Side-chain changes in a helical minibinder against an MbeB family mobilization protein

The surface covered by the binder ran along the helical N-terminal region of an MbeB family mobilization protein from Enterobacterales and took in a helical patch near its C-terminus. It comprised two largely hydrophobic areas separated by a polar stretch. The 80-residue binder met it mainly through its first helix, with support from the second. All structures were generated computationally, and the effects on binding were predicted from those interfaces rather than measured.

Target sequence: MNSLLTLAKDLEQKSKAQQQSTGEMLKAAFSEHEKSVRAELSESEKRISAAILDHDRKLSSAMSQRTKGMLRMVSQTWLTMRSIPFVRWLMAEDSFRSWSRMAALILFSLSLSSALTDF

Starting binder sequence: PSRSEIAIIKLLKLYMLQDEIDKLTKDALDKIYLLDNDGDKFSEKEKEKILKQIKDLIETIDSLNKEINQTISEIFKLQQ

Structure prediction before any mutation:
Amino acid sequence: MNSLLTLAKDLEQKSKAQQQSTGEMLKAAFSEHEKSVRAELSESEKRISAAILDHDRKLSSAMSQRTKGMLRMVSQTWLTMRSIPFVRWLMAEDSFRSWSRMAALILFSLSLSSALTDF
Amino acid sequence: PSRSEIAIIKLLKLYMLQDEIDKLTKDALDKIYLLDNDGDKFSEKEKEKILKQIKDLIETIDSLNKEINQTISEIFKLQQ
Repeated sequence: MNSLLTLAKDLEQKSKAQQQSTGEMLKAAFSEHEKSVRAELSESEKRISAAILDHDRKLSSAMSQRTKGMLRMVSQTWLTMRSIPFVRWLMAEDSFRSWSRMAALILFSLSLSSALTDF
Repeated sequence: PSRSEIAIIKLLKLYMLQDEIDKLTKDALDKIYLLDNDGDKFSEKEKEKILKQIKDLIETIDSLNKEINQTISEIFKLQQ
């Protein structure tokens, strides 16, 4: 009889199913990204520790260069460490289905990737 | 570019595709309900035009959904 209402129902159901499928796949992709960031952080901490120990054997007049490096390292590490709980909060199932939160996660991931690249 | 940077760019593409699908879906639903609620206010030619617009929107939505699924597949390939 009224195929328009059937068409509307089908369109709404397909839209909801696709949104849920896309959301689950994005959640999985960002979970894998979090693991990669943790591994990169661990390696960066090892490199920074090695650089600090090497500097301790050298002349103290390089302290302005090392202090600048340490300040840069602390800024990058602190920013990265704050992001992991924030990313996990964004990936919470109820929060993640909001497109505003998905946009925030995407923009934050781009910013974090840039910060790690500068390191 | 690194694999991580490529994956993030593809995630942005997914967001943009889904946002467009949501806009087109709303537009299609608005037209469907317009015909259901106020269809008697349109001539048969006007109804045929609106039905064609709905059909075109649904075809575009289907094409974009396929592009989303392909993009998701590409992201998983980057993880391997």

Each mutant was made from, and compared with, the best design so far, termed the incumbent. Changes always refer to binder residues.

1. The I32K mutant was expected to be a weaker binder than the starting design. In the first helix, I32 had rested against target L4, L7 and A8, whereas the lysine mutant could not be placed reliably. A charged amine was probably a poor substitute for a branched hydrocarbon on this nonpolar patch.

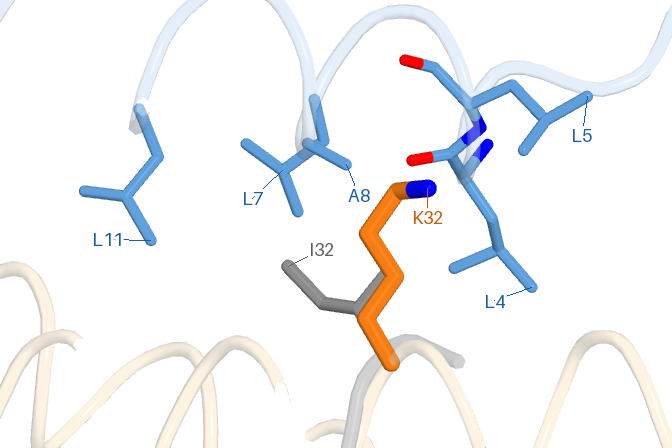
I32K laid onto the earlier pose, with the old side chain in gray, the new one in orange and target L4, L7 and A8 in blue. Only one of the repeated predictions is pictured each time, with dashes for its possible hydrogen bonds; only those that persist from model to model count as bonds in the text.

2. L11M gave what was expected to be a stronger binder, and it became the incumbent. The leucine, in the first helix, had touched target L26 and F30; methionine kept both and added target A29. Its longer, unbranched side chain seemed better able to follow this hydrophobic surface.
----
» WHAT TO WORK ON: Only lines with the word "acid" belong in the answer; copy each of them from the material above.

» PROBLEM SOLUTION:
Amino acid sequence: MNSLLTLAKDLEQKSKAQQQSTGEMLKAAFSEHEKSVRAELSESEKRISAAILDHDRKLSSAMSQRTKGMLRMVSQTWLTMRSIPFVRWLMAEDSFRSWSRMAALILFSLSLSSALTDF
Amino acid sequence: PSRSEIAIIKLLKLYMLQDEIDKLTKDALDKIYLLDNDGDKFSEKEKEKILKQIKDLIETIDSLNKEINQTISEIFKLQQ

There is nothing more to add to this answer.